Part 3: Project 5: Exercise 3: A limited palette study


Were you able to convey a sense of depth with your limited colour palette?

The short answer is yes!

From black through all the tonal ranges of red… and pressing harder or softer and mixing with white right up to pure white you have all the tonal ranges anybody could want.

And if a set of pencils from 4H to 6B can seem like a box of colours adding red gives you a whole new dimension!!!

Aerial perspective gives depth (as well as linear perspective) and shadows give 3D modelling.

The issue is not whether it is possible but the restrictions of my skill and of using conte on drawing paper.

Wonderful things could be achieved with these three colours but you almost need to get it right first time. The eye is very, very good at picking up a wrong perspective line and with such a beautiful chalky subtle medium having to use them like pencils was frustrating and difficult.

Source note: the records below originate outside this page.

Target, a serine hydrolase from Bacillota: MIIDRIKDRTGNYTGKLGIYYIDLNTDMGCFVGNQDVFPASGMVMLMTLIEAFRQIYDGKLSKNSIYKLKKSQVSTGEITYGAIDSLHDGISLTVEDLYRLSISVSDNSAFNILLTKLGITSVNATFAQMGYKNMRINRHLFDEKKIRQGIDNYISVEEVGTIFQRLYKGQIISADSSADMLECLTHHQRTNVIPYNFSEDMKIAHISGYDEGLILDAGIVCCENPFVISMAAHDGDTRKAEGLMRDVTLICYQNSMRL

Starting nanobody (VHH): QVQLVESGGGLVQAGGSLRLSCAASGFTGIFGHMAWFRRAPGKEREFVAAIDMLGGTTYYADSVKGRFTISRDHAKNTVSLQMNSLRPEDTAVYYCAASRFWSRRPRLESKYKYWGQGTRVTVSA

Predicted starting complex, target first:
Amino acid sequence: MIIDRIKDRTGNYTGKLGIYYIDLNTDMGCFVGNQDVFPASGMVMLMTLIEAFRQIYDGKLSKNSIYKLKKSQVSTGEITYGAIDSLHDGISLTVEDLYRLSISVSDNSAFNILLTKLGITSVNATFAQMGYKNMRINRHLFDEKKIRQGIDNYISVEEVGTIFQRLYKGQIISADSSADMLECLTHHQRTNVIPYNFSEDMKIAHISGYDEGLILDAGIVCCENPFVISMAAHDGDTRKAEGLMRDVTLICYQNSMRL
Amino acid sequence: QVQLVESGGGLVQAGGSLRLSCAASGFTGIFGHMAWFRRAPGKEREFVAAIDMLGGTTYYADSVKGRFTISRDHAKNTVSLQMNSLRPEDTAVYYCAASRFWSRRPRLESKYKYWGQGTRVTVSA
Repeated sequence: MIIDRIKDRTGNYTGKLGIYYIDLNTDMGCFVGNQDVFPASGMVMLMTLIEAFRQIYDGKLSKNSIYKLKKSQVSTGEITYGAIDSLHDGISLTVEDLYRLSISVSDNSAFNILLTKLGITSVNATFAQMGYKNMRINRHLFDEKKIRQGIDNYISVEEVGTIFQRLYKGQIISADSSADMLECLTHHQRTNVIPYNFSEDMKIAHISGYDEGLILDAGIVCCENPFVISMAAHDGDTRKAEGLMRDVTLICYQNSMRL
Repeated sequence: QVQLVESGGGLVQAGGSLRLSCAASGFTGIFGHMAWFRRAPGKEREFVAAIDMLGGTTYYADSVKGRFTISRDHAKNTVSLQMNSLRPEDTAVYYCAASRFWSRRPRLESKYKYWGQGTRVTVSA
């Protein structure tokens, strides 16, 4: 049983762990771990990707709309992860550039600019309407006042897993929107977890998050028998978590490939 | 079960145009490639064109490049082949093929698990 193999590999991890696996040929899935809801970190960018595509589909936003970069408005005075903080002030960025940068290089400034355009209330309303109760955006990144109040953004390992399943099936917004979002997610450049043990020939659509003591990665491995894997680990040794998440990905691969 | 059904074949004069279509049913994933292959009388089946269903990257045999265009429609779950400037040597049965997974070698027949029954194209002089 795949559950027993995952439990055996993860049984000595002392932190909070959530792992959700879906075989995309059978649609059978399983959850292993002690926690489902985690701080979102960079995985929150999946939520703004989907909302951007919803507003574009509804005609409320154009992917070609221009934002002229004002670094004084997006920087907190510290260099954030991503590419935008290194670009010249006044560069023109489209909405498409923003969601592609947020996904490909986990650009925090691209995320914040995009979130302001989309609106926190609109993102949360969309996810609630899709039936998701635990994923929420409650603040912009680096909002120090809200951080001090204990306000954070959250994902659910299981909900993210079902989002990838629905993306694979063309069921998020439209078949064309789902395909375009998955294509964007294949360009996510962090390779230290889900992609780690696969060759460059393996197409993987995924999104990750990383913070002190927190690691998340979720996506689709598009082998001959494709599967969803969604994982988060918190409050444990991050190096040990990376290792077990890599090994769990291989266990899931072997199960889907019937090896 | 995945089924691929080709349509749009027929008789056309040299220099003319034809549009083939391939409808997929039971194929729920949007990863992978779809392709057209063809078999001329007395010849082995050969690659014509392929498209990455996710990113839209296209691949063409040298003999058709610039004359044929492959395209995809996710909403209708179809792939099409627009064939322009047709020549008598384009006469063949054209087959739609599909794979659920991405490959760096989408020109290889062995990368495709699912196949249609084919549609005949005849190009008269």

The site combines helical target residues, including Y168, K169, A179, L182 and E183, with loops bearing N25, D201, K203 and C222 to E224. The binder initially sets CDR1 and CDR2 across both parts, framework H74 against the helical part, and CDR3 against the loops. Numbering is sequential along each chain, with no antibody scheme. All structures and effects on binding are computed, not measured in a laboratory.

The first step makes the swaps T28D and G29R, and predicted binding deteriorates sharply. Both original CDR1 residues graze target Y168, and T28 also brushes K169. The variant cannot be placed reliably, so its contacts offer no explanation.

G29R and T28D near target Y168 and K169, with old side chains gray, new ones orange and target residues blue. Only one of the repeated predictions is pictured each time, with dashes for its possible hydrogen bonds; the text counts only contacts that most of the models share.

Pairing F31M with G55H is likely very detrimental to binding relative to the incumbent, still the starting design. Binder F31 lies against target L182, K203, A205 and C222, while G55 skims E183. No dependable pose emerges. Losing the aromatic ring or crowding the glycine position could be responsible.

Over working quickly fills the bite on the paper and after an initial overdrawing/mixing more alterations just go a horrible grey colour.

The bits I like the best were the chimney pots:


A couple of quick marks (SIMPLIFICATION AGAIN!!!) and these have the look and feel of chimney pots!

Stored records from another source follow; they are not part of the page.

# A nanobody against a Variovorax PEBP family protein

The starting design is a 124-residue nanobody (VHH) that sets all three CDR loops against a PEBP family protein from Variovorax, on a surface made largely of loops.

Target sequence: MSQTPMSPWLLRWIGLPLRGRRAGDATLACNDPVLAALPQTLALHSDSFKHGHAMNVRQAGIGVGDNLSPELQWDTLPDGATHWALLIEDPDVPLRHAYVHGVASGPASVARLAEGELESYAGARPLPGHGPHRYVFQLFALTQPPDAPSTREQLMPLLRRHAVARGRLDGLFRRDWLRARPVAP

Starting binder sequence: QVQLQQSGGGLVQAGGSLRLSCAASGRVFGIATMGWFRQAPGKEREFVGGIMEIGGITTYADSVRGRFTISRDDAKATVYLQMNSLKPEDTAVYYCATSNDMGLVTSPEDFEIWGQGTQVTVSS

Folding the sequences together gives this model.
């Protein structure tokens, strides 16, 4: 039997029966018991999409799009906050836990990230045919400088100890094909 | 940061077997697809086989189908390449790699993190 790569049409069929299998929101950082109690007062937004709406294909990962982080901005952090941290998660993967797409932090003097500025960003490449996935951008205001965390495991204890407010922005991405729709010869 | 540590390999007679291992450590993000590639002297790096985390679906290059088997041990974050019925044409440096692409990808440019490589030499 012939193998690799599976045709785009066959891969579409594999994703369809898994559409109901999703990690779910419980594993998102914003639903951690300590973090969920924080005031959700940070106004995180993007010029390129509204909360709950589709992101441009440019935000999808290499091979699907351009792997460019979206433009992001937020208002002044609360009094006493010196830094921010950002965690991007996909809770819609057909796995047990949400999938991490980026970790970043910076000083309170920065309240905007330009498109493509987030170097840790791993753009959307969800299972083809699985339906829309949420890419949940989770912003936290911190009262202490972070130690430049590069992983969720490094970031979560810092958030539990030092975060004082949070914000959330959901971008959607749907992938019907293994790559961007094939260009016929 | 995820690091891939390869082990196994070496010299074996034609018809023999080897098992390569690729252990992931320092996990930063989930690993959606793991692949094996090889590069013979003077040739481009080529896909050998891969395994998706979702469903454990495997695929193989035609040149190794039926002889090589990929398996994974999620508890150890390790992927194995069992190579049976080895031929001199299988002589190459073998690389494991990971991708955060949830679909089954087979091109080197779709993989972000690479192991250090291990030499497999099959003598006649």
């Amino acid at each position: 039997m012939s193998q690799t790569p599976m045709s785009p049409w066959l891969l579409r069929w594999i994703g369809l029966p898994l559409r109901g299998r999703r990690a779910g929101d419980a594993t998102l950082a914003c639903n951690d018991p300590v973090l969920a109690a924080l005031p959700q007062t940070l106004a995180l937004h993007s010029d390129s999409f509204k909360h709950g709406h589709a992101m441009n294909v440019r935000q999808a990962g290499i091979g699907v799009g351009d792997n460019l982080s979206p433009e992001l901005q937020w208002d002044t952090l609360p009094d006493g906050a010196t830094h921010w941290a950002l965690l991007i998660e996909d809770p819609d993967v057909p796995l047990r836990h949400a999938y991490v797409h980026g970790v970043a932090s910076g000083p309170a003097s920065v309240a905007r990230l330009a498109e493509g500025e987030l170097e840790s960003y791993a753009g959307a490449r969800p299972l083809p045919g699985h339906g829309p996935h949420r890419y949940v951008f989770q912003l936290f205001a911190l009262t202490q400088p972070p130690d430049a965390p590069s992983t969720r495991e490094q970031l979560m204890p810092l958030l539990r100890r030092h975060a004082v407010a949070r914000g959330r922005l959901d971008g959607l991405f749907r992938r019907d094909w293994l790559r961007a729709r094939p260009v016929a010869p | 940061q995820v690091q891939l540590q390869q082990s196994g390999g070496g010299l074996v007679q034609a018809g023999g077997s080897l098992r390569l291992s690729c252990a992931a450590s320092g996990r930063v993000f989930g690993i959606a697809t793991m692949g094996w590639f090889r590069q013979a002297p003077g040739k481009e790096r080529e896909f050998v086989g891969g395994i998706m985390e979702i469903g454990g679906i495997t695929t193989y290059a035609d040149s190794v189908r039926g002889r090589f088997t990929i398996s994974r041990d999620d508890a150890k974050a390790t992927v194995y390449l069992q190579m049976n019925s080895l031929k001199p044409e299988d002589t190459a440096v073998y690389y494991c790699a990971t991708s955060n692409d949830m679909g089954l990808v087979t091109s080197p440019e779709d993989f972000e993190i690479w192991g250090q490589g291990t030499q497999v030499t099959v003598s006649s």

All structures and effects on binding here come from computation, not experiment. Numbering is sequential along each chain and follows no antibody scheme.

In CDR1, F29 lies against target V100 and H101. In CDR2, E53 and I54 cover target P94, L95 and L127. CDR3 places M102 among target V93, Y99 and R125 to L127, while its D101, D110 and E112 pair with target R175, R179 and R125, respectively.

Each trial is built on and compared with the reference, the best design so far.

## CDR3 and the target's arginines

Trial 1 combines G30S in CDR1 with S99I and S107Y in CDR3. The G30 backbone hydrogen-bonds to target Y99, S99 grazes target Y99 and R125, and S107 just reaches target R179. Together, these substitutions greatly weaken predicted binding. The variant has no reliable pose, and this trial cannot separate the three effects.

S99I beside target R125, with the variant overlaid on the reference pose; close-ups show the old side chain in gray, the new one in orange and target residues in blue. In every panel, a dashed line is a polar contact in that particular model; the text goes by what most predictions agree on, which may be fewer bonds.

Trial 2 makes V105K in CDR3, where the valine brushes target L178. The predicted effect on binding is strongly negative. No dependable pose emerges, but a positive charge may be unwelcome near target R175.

They are fresh and clean and work.

So, I think my problem with this task was it has lots of perspective lines which I had to work to get right… constantly blowing the chalk away and making fine adjustments… most of the detail had to be reworked too so looks tight.

Also I pinned up my preliminary sketch and balanced the book on my knee. Which was good… I liked sketching my sketch! It made me work intuitively and simplify again. But the small size of paper and only having one hand – I was holding my sketchbook with the other – was frustrating.

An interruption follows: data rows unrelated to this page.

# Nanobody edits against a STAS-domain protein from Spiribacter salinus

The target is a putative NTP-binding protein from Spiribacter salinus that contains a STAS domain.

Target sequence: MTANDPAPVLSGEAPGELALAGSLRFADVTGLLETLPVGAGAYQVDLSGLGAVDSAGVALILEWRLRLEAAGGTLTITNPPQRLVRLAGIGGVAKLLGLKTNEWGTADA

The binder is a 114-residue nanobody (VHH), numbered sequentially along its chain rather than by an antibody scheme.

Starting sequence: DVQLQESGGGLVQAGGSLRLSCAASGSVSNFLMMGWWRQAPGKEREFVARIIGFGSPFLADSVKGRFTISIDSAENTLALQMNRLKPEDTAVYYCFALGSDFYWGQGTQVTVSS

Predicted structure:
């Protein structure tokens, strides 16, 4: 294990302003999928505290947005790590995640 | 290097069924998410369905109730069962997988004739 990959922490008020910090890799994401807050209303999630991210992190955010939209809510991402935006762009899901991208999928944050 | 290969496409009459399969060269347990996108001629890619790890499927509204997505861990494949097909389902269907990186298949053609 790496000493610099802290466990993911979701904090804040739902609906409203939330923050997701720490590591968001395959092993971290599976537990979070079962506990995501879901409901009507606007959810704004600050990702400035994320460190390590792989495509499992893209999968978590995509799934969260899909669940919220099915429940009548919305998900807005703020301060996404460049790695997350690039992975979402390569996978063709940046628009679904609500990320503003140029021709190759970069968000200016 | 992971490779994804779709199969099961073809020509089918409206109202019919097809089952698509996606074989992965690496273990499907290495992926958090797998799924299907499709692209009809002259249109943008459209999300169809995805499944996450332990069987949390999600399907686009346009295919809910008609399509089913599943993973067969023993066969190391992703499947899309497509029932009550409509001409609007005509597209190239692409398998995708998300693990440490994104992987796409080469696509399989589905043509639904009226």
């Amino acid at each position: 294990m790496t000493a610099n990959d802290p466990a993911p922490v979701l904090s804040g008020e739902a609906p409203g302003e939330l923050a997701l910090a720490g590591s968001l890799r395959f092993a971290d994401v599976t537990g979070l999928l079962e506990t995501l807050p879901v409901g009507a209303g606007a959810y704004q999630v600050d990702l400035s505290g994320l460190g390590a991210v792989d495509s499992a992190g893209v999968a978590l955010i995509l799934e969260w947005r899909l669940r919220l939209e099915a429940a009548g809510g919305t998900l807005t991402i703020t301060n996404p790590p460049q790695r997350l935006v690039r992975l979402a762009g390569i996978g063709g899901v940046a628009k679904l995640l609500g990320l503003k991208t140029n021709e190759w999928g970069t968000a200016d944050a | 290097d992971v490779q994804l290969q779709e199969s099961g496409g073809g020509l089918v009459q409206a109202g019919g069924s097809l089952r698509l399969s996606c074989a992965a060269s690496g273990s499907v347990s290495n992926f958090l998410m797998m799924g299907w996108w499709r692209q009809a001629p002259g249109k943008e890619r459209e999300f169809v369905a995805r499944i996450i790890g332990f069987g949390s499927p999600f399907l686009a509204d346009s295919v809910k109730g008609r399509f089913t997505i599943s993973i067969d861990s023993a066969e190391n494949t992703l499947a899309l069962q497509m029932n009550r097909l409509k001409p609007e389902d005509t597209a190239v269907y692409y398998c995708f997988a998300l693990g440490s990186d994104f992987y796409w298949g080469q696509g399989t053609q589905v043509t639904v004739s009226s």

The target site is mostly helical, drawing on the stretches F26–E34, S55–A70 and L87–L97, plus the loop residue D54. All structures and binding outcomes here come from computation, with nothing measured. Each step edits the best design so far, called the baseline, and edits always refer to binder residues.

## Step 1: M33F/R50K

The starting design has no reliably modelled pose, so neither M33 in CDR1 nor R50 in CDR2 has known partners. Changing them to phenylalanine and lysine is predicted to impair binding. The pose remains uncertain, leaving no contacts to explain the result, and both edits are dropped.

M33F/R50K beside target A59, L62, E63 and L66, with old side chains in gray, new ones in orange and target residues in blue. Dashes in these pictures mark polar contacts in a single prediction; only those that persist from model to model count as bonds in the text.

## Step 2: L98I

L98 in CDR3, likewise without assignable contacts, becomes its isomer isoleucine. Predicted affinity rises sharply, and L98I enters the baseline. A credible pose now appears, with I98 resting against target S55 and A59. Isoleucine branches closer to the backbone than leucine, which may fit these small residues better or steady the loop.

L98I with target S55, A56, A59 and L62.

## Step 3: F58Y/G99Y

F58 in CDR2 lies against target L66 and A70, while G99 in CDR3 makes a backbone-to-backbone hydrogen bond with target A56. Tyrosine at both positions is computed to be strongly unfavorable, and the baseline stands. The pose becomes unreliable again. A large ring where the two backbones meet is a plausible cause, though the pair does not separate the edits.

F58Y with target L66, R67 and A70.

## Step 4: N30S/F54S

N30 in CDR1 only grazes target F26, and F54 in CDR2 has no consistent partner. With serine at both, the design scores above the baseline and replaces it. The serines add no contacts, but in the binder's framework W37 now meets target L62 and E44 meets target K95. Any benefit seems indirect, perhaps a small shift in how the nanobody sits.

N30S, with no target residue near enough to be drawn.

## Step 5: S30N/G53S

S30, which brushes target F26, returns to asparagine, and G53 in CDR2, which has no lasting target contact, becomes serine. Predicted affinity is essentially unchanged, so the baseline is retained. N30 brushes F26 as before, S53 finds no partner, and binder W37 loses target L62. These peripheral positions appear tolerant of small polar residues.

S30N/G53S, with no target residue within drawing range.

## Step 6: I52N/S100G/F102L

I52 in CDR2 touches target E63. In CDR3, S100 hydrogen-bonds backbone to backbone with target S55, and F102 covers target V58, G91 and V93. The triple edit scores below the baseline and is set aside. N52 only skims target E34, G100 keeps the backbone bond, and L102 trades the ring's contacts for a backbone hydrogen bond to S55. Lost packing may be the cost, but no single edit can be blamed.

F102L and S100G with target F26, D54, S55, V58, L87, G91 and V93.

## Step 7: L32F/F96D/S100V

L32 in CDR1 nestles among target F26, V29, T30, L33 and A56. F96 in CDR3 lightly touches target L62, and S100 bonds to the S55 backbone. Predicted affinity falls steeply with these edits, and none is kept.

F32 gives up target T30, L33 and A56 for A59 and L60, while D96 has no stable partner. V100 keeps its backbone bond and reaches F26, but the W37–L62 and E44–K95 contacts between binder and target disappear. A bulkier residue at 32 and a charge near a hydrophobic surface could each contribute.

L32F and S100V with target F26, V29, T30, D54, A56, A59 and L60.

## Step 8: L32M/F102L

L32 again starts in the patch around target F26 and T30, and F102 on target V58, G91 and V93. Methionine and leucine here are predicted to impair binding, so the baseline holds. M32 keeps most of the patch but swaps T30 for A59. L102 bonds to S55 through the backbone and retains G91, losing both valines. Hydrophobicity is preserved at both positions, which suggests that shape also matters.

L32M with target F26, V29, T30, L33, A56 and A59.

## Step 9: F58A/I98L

What I really wanted was to be at an easel and free. To use my whole body to draw.

It was a very unhappy mix of working in a tight way with a loose medium.

Maybe I should have torn out some pages… put them on the easel and just done a whole set of very quick sketches not worrying if I got the perspective exactly right?


This has come up before but different media are better for different things. So for perspective line heavy drawings and detailed work small paper and conte crayons are difficult.

I would think they’re better suited to tonal rather than line work… on bigger pieces of paper… and on proper pastel paper. But, they would be brilliant for quick sketches of people or landscapes… an odd house or a castle would be fine as you don’t have lots of perspective lines all relating to each other.

And you’ve (ideally) got to get it right first time as conte crayons don’t tolerate re-drawing very well.

I think you could do a good street scene with conte crayons but you might have to go semi abstract on a bigger piece of paper and not worry about getting all your perspective lines right: windows, rooftops, paving stones, doorways etc.

But then, if you’re skilled enough, at an easel, and have a nice big bit of paper maybe you can just do it intuitively??!!!!!